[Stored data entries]

· · · ·

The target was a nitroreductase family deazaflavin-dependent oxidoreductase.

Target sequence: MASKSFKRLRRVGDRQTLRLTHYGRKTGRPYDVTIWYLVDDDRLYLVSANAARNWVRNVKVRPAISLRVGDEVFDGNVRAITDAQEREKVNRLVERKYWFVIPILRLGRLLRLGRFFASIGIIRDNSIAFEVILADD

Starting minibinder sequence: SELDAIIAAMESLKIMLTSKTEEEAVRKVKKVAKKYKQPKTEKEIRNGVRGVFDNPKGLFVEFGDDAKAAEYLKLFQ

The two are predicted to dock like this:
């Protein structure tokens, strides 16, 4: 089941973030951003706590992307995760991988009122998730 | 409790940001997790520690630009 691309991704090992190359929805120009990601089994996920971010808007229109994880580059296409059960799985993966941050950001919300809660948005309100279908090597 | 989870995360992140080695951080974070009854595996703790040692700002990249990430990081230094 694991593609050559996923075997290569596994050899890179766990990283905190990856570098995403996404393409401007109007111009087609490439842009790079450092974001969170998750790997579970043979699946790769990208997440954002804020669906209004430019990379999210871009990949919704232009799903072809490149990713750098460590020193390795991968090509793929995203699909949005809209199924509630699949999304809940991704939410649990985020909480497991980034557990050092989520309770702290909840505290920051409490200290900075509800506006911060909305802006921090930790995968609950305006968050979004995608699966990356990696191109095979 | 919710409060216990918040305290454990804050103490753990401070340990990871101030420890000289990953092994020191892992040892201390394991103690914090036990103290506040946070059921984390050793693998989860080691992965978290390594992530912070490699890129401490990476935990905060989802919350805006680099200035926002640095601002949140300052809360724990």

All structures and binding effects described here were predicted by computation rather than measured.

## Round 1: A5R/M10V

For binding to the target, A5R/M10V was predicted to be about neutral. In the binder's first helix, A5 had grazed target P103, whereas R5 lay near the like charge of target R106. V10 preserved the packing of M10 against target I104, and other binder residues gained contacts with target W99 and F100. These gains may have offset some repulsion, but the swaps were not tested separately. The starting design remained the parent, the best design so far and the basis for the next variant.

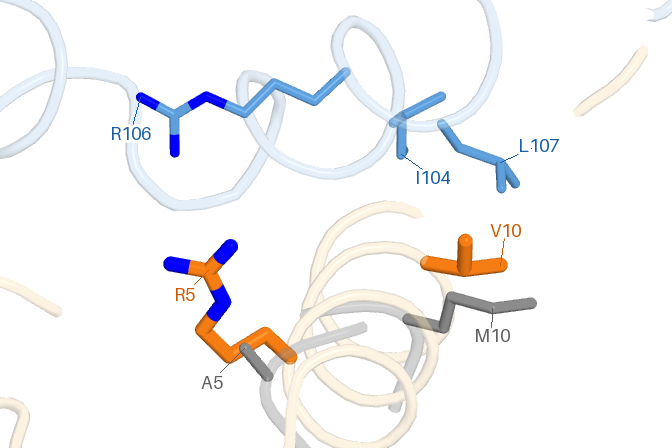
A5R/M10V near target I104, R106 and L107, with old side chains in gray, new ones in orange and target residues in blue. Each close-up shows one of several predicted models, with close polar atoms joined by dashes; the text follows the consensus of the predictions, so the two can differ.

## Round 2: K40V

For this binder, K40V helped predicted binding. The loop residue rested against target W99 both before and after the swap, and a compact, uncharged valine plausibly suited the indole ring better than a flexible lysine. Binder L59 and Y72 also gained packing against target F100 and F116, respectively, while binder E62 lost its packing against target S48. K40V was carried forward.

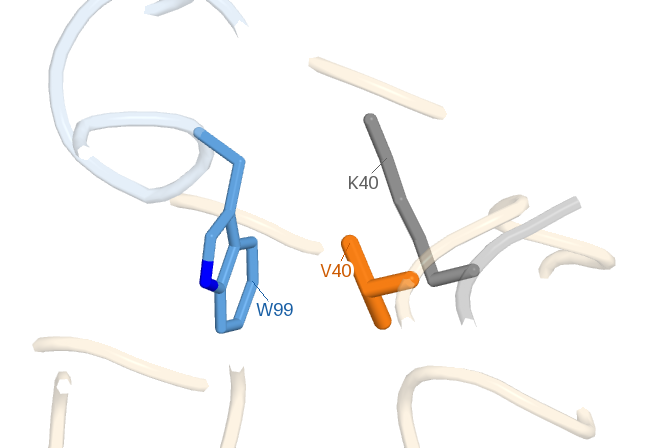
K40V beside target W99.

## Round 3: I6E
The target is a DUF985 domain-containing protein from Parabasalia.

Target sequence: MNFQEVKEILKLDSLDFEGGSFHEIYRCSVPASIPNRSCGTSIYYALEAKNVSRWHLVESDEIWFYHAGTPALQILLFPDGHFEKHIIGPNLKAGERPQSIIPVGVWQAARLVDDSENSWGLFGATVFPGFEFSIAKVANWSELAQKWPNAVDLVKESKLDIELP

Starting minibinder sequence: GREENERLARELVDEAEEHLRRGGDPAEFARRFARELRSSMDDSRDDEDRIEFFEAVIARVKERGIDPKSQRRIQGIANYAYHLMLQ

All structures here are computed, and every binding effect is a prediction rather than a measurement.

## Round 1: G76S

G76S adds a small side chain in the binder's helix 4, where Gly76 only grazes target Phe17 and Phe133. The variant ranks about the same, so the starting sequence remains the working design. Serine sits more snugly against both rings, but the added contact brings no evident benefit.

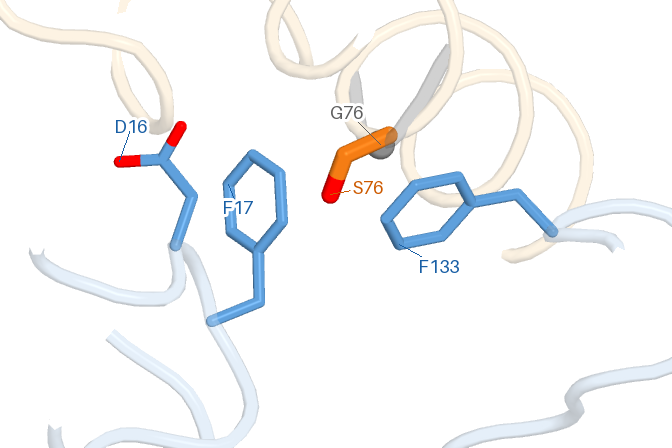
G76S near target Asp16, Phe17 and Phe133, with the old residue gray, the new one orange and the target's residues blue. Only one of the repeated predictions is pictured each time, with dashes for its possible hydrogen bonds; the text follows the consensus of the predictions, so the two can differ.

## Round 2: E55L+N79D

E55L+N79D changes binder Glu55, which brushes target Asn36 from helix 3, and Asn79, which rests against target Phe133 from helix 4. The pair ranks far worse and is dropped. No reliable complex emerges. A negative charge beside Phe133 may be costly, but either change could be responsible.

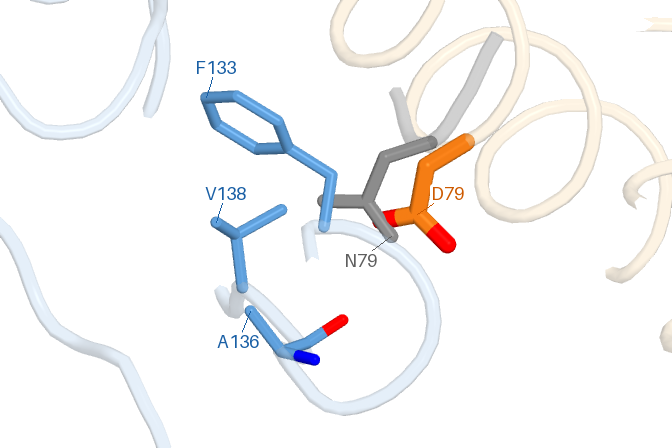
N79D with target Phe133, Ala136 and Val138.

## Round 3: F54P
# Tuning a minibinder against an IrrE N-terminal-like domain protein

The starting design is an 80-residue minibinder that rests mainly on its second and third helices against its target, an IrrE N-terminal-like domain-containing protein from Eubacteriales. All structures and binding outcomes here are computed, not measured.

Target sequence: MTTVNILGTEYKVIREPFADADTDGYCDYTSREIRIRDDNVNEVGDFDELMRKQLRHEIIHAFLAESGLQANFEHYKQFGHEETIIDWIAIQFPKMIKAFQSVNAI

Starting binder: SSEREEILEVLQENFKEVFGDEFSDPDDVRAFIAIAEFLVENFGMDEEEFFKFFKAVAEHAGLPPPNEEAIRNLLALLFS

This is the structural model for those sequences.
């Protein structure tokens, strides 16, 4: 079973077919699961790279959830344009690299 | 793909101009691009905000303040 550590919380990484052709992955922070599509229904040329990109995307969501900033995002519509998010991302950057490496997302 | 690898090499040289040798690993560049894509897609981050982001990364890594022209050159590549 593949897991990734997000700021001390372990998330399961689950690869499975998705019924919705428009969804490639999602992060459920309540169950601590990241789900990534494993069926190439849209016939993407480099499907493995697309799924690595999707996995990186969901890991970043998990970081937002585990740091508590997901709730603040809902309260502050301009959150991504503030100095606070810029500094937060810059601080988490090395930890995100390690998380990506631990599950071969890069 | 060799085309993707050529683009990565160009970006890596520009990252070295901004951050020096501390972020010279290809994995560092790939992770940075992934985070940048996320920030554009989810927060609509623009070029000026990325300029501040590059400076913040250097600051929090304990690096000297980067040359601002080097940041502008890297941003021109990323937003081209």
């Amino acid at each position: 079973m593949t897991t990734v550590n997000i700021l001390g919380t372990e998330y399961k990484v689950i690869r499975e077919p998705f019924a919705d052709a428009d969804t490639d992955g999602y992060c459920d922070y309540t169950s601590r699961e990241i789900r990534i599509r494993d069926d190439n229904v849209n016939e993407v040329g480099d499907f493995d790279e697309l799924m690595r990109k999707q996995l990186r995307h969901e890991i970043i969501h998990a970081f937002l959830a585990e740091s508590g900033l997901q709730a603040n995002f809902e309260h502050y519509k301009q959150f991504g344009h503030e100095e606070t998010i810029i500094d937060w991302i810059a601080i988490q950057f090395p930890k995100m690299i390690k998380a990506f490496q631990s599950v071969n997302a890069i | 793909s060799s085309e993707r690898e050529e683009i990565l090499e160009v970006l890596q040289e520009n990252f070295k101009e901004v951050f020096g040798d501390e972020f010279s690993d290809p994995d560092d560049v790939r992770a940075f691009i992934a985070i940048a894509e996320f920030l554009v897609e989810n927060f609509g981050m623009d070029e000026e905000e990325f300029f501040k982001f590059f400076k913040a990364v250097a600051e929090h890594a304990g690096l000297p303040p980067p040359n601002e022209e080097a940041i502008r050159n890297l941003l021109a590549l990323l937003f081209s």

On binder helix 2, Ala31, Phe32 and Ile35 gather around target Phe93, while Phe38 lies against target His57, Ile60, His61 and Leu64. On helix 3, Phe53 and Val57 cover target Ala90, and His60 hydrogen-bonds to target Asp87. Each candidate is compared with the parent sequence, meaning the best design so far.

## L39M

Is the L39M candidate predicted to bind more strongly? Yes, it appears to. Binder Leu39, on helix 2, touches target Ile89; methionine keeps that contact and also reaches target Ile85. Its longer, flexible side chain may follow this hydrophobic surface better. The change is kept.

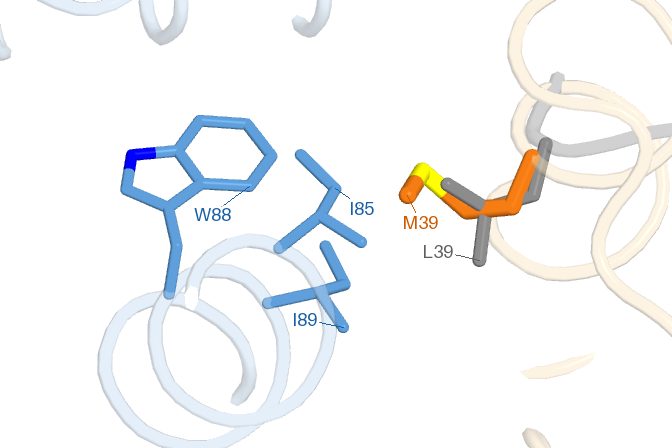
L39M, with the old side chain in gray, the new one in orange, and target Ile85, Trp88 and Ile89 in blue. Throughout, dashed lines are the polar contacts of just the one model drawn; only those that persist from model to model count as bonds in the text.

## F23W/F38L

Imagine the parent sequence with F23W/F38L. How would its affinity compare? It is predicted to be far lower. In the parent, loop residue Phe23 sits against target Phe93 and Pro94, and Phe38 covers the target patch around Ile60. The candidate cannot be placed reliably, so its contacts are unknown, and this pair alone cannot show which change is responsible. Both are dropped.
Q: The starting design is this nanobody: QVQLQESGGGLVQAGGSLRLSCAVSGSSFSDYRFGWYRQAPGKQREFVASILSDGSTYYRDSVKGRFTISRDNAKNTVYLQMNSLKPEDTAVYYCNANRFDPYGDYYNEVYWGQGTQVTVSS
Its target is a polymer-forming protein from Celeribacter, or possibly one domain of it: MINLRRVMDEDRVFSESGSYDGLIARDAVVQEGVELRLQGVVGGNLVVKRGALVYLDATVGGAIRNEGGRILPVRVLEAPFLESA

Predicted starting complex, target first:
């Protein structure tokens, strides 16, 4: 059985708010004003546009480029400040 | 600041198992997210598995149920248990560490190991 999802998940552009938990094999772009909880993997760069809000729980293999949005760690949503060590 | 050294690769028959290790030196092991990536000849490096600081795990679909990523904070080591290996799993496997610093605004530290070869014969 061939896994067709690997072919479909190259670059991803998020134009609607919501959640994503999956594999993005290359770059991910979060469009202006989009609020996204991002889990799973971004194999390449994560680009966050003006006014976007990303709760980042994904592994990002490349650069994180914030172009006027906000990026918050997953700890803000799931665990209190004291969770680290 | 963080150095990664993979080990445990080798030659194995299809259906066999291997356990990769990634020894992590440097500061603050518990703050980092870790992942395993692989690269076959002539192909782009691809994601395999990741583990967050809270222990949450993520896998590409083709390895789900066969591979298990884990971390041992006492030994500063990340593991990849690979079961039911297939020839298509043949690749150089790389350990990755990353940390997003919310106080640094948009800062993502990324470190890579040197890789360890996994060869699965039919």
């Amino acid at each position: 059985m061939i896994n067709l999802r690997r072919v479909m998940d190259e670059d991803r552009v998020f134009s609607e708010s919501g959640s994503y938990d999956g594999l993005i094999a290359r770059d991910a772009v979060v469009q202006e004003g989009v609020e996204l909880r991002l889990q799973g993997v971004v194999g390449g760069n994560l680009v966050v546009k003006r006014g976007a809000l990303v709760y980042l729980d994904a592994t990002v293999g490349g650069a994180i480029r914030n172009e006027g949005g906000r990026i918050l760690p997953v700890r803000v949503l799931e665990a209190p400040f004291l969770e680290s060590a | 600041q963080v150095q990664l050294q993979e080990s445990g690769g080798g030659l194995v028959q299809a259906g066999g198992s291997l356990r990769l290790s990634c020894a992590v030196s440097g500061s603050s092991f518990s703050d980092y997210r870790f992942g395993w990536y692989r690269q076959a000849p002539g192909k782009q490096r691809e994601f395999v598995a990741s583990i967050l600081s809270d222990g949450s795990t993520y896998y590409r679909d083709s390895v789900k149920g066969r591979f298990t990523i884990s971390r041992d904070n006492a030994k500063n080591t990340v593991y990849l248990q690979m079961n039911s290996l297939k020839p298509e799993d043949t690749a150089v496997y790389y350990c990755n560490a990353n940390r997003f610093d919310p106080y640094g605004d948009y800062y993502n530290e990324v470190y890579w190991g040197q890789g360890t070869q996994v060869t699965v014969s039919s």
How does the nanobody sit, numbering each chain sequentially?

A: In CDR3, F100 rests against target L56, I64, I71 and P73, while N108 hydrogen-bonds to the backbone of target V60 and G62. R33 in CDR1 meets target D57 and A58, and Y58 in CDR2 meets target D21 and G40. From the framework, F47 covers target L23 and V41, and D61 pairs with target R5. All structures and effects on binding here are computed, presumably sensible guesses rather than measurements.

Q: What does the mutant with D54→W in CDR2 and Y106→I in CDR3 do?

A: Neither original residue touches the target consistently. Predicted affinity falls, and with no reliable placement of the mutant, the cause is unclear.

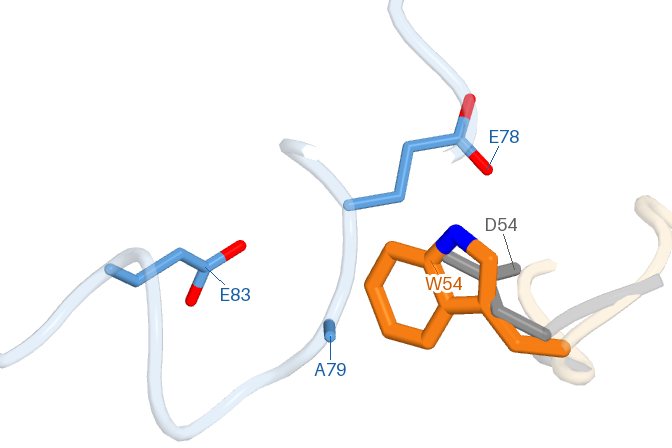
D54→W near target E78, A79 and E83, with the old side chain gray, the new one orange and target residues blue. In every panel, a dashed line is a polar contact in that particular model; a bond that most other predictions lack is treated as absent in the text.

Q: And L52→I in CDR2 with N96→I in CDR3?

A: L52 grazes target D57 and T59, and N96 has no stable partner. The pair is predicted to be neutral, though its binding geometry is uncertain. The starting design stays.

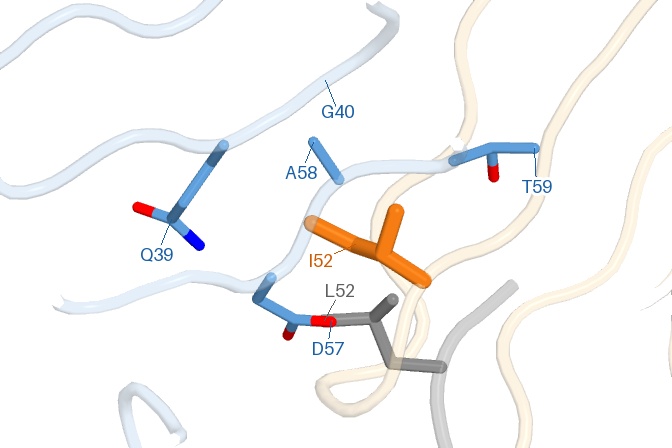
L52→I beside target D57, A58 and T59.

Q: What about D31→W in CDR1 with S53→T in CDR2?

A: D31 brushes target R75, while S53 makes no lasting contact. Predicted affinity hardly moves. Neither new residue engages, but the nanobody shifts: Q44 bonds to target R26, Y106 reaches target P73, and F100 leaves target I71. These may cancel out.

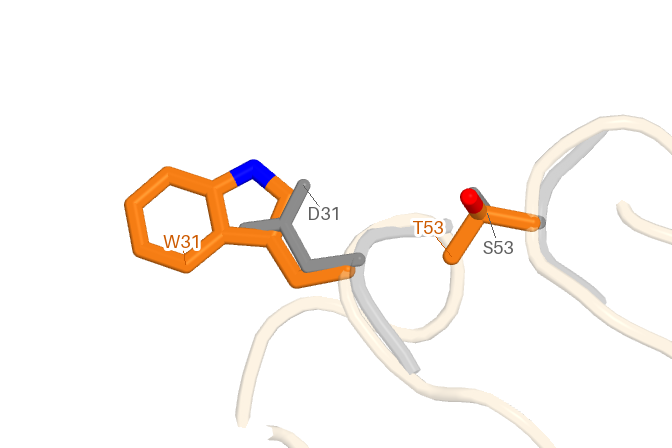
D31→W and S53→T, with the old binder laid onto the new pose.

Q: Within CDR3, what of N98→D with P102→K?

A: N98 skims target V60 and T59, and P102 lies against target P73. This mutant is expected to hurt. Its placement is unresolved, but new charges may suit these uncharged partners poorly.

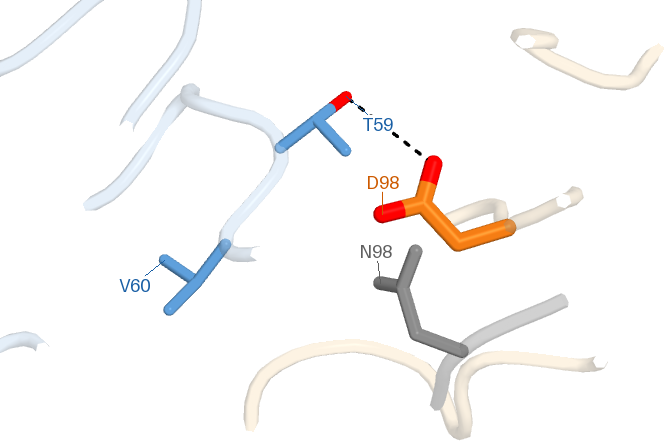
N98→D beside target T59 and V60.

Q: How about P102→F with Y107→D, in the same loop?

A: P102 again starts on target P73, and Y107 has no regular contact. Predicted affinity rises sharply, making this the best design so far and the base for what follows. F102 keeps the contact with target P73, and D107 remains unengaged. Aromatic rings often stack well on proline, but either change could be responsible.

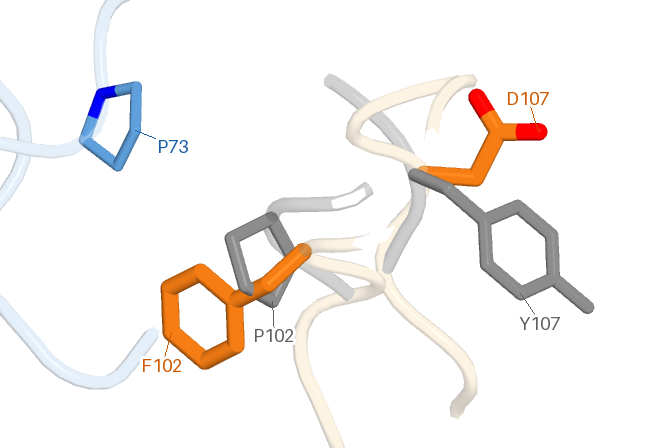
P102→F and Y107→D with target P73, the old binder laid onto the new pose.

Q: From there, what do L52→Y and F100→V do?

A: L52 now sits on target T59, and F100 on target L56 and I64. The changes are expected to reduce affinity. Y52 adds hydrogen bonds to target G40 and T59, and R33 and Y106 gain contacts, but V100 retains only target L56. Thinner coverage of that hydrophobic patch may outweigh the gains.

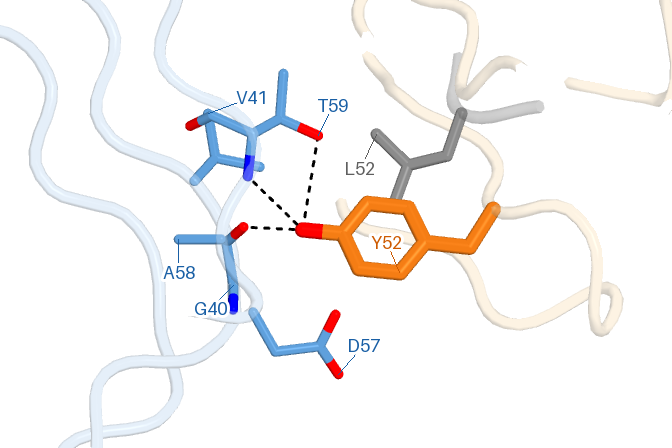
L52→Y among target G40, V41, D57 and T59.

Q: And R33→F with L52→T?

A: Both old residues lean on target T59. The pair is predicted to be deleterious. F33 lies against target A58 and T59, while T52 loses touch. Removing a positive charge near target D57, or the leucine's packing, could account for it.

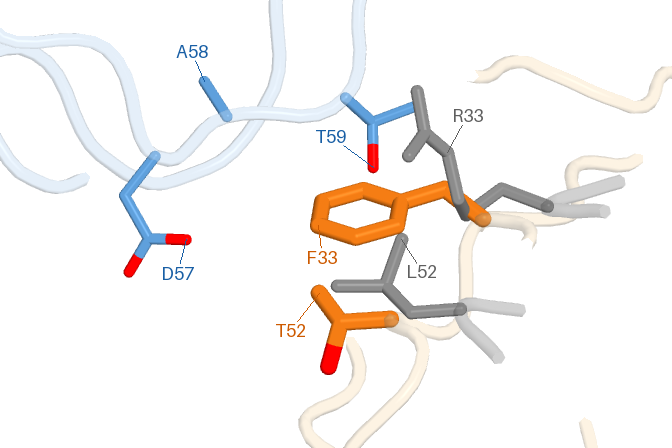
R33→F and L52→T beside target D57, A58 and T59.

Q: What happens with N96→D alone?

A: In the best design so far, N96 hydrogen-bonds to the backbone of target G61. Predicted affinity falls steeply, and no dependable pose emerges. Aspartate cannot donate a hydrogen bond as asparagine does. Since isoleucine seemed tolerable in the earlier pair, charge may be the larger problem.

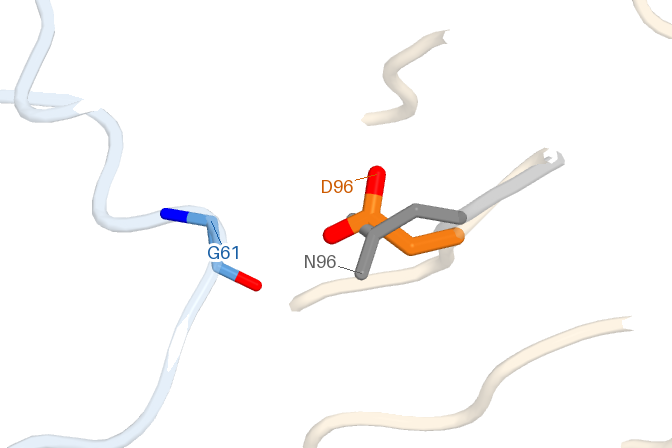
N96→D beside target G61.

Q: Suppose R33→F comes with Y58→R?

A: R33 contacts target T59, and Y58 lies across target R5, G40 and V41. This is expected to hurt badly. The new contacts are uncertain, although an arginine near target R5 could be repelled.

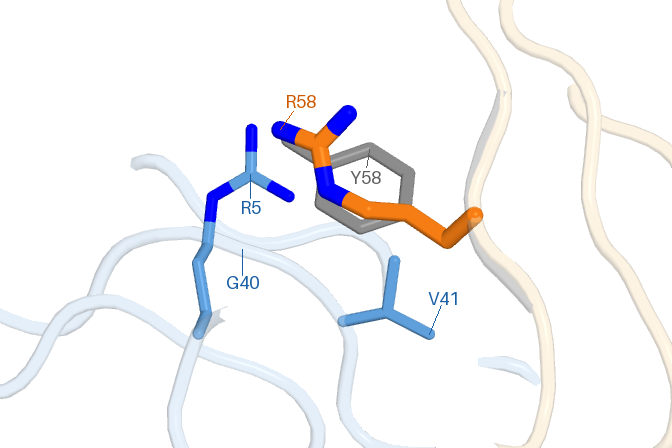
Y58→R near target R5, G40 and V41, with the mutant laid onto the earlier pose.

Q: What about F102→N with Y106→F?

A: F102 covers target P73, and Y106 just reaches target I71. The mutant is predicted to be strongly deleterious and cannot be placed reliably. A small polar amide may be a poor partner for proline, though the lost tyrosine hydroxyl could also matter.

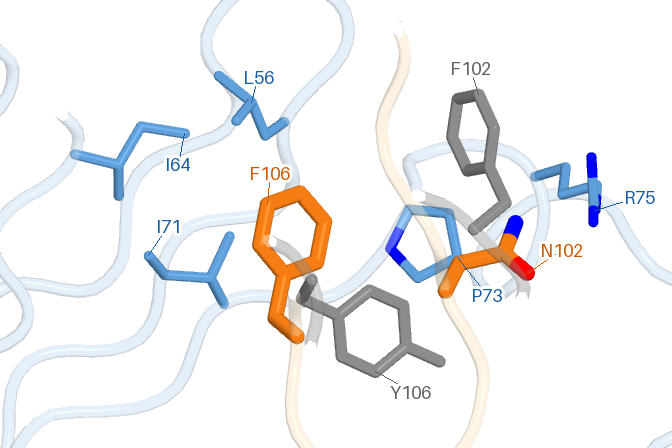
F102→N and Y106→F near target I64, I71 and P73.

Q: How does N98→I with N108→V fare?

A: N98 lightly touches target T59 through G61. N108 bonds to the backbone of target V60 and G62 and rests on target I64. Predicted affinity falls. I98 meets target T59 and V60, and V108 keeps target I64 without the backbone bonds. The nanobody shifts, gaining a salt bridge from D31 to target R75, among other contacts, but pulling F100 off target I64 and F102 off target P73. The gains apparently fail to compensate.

· · · ·

Which of the lines above mention the word "onto"? Pull those lines out.

D31→W and S53→T, with the old binder laid onto the new pose.
P102→F and Y107→D with target P73, the old binder laid onto the new pose.
Y58→R near target R5, G40 and V41, with the mutant laid onto the earlier pose.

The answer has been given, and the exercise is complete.